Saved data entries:

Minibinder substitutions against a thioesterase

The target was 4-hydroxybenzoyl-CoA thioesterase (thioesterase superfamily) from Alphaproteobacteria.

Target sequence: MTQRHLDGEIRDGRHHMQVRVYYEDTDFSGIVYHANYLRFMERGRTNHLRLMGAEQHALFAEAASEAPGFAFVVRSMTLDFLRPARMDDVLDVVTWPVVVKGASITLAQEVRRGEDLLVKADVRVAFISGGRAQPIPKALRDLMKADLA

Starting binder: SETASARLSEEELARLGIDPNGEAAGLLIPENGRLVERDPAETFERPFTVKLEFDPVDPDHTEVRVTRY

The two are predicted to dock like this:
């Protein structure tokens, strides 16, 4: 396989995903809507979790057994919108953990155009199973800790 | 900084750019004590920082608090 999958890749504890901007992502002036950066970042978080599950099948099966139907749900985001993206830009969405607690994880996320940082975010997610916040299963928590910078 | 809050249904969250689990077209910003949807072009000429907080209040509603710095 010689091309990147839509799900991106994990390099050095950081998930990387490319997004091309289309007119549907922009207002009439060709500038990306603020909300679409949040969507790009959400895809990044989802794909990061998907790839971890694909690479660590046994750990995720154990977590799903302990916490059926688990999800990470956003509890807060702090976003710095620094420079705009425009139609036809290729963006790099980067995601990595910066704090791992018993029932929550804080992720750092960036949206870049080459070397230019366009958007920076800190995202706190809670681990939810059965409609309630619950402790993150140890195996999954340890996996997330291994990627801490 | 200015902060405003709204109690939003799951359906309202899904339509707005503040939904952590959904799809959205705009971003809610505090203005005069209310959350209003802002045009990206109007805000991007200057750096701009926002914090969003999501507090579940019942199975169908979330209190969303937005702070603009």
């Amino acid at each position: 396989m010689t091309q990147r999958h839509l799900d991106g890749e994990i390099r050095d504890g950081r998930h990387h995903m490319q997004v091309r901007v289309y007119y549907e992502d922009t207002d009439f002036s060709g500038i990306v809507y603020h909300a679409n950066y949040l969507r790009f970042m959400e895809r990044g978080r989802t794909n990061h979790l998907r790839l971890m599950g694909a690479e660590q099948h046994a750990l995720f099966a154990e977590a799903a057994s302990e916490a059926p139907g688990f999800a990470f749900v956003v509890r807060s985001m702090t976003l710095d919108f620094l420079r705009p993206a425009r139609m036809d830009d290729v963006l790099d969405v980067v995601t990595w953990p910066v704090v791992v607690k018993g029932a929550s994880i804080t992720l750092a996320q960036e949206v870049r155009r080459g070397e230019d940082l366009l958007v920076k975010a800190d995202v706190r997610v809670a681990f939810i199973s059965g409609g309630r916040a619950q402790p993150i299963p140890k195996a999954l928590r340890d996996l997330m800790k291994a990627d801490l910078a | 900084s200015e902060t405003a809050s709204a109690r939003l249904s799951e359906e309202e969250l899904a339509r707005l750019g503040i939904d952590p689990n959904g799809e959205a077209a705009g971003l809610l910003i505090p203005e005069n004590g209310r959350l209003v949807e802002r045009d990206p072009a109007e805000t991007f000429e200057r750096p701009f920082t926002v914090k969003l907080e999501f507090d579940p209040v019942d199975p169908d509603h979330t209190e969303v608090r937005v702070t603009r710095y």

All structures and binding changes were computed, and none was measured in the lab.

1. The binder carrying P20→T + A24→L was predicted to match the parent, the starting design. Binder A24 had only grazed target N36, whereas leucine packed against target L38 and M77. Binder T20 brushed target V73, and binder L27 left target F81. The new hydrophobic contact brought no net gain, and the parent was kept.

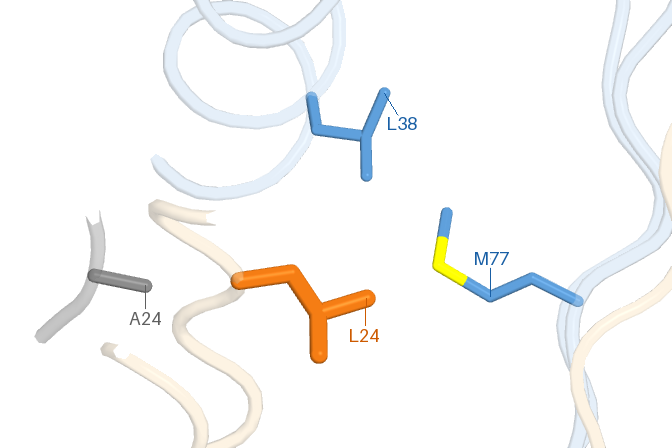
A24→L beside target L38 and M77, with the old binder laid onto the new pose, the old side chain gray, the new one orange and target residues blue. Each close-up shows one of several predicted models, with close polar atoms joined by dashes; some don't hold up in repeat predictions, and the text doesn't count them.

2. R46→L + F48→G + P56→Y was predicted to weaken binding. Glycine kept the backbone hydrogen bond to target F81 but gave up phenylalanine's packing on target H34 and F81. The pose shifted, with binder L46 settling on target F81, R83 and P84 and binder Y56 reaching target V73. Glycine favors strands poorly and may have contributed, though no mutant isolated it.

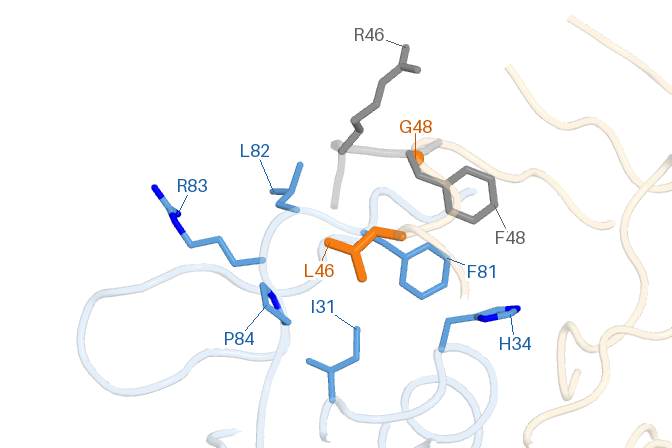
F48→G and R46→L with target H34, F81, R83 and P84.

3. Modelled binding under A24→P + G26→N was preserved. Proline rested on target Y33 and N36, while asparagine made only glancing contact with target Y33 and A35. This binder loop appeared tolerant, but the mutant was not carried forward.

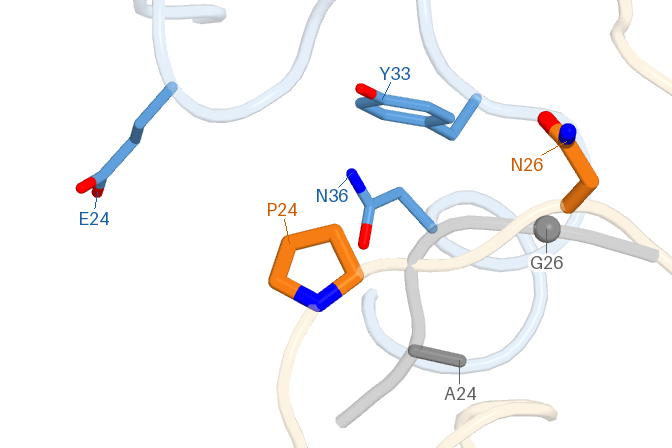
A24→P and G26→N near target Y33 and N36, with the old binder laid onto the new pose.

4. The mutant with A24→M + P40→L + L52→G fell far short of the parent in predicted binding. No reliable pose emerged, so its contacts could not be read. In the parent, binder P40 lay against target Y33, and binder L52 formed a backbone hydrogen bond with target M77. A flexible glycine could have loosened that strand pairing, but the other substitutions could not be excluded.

**Action item:** Whenever a line above contains "substitutions", copy that line.

**Finished task:**
Minibinder substitutions against a thioesterase
4. The mutant with A24→M + P40→L + L52→G fell far short of the parent in predicted binding. No reliable pose emerged, so its contacts could not be read. In the parent, binder P40 lay against target Y33, and binder L52 formed a backbone hydrogen bond with target M77. A flexible glycine could have loosened that strand pairing, but the other substitutions could not be excluded.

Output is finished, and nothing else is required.